The lawsuit said it turned out the auction buyer was now-bankrupt crypto exchange FTX, whose founder Sam Bankman-Fried is in jail awaiting trial on criminal charges. Ethereum blockchain transaction data shows that after the auction, “Sotheby’s transferred the lot of BAYC NFTs to wallet address 0xf8e0C93Fd48B4C34A4194d3AF436b13032E641F3,77 which, upon information and belief, is owned/controlled by FTX,” the complaint said. Speculation that FTX was the buyer had been percolating since at least January 2023.
So basically, they’re alleging Sotheby’s, Yuga, and FTX staged the auction to pump the price. Bold claim, curious how this will play out.
The amended lawsuit alleges that “Yuga colluded with fine arts broker, Defendant Sotheby’s, to run a deceptive auction.” After the sale, a Sotheby’s representative described the winning bidder during a Twitter Spaces event as a “traditional” collector, the lawsuit said.

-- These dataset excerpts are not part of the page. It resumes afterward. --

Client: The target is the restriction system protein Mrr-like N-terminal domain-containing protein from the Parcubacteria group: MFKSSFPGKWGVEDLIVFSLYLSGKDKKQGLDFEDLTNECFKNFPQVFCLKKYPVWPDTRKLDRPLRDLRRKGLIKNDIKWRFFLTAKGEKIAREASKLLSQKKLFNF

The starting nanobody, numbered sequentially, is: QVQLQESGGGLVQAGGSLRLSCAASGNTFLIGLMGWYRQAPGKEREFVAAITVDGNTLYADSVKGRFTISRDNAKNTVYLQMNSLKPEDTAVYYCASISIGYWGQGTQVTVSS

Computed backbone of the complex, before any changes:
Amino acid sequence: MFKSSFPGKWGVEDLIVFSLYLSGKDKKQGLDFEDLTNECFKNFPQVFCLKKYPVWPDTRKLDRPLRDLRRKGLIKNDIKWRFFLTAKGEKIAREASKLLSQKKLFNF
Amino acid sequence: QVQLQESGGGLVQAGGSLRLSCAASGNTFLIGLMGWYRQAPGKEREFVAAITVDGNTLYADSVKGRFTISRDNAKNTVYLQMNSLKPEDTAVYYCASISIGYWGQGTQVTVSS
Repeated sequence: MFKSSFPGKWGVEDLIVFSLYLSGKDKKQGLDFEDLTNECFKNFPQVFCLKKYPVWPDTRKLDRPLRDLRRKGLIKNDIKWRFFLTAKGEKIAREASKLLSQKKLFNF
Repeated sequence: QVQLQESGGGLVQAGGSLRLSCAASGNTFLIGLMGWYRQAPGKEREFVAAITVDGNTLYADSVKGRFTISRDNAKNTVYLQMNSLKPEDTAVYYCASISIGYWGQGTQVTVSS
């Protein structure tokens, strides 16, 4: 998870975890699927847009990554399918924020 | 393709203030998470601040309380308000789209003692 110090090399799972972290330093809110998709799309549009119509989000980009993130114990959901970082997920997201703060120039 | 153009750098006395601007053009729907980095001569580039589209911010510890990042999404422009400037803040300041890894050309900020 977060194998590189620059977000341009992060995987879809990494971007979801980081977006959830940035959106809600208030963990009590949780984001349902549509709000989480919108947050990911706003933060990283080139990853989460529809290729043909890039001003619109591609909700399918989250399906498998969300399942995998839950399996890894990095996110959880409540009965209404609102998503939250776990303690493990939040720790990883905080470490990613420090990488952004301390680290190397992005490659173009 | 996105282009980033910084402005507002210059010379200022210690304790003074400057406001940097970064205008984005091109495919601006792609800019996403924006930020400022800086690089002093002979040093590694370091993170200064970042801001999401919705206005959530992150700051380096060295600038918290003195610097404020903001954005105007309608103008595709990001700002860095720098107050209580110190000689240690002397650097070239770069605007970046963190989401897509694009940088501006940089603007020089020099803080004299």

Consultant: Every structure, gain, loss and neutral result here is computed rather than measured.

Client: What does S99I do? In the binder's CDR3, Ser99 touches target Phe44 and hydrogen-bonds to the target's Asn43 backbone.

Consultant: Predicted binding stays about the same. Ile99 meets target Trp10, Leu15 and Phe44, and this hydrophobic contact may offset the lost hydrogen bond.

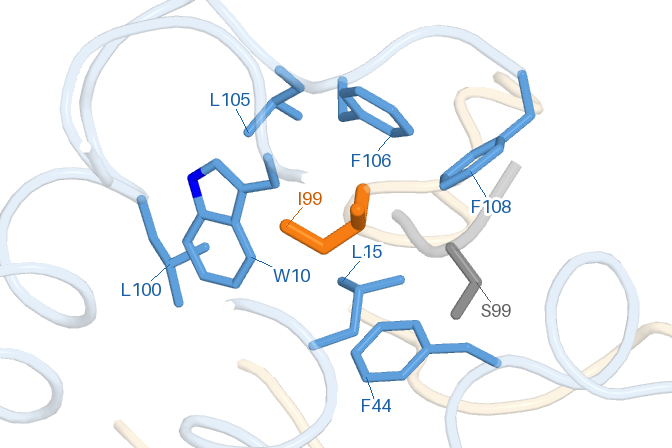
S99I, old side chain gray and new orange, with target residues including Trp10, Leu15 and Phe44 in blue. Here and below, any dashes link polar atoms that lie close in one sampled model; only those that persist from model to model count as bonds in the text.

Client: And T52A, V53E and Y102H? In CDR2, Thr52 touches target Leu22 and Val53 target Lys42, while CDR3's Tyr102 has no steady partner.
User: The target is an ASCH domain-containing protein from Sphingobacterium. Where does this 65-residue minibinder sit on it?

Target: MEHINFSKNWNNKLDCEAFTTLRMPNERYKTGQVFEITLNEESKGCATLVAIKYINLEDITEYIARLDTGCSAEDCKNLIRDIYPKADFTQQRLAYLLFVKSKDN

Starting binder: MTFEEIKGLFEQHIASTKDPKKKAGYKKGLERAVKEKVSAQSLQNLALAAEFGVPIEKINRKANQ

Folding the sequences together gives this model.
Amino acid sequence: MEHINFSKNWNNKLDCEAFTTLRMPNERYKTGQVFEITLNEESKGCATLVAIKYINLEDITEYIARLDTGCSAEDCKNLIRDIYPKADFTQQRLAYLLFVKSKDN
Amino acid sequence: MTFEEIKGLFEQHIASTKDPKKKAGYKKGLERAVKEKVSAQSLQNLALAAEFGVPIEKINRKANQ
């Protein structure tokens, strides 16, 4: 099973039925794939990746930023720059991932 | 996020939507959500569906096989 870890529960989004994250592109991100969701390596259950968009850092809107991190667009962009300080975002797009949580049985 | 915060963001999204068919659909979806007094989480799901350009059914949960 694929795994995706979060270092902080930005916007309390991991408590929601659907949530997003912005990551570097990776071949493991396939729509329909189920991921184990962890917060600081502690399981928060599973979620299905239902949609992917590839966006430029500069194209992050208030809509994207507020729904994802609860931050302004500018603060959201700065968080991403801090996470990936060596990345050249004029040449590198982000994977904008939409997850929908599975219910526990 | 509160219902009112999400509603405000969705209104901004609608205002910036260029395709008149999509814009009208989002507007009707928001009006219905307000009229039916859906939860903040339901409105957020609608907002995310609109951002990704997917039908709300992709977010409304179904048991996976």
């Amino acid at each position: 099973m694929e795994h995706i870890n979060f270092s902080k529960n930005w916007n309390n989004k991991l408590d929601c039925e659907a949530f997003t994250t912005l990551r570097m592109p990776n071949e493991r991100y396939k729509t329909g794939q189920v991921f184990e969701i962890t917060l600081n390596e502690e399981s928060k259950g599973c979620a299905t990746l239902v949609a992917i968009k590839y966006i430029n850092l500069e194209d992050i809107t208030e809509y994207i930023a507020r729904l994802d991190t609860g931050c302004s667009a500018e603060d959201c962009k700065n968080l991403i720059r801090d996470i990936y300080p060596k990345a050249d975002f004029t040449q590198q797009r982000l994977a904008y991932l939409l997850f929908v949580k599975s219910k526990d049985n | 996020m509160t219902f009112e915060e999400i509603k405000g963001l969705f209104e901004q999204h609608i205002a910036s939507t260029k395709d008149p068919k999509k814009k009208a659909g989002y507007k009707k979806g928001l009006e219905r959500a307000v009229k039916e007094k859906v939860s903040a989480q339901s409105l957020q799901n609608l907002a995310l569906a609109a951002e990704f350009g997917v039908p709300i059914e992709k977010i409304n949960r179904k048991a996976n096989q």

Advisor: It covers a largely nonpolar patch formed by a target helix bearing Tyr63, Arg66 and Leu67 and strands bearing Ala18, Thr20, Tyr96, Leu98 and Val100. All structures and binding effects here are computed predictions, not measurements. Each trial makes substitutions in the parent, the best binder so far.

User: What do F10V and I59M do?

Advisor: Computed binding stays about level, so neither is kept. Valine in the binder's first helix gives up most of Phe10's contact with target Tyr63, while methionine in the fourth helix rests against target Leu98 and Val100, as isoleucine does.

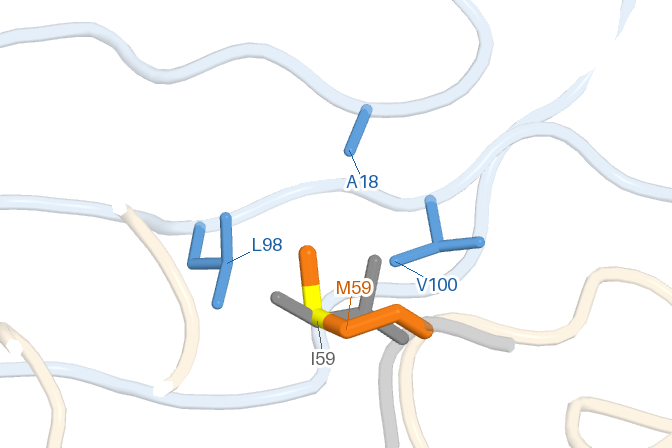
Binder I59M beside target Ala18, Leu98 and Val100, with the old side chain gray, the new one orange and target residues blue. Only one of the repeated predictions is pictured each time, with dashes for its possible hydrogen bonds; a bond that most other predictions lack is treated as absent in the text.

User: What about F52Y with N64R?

The lawsuit said it turned out the auction buyer was now-bankrupt crypto exchange FTX, whose founder Sam Bankman-Fried is in jail awaiting trial on criminal charges.
I don’t think it’s fair to pin this all on people who got duped. Calling FTX, a company now known for throwing around large sums of stolen money to pump up the brand, bribe government officials, and fix prices, a “traditional collector”, is beyond misleading.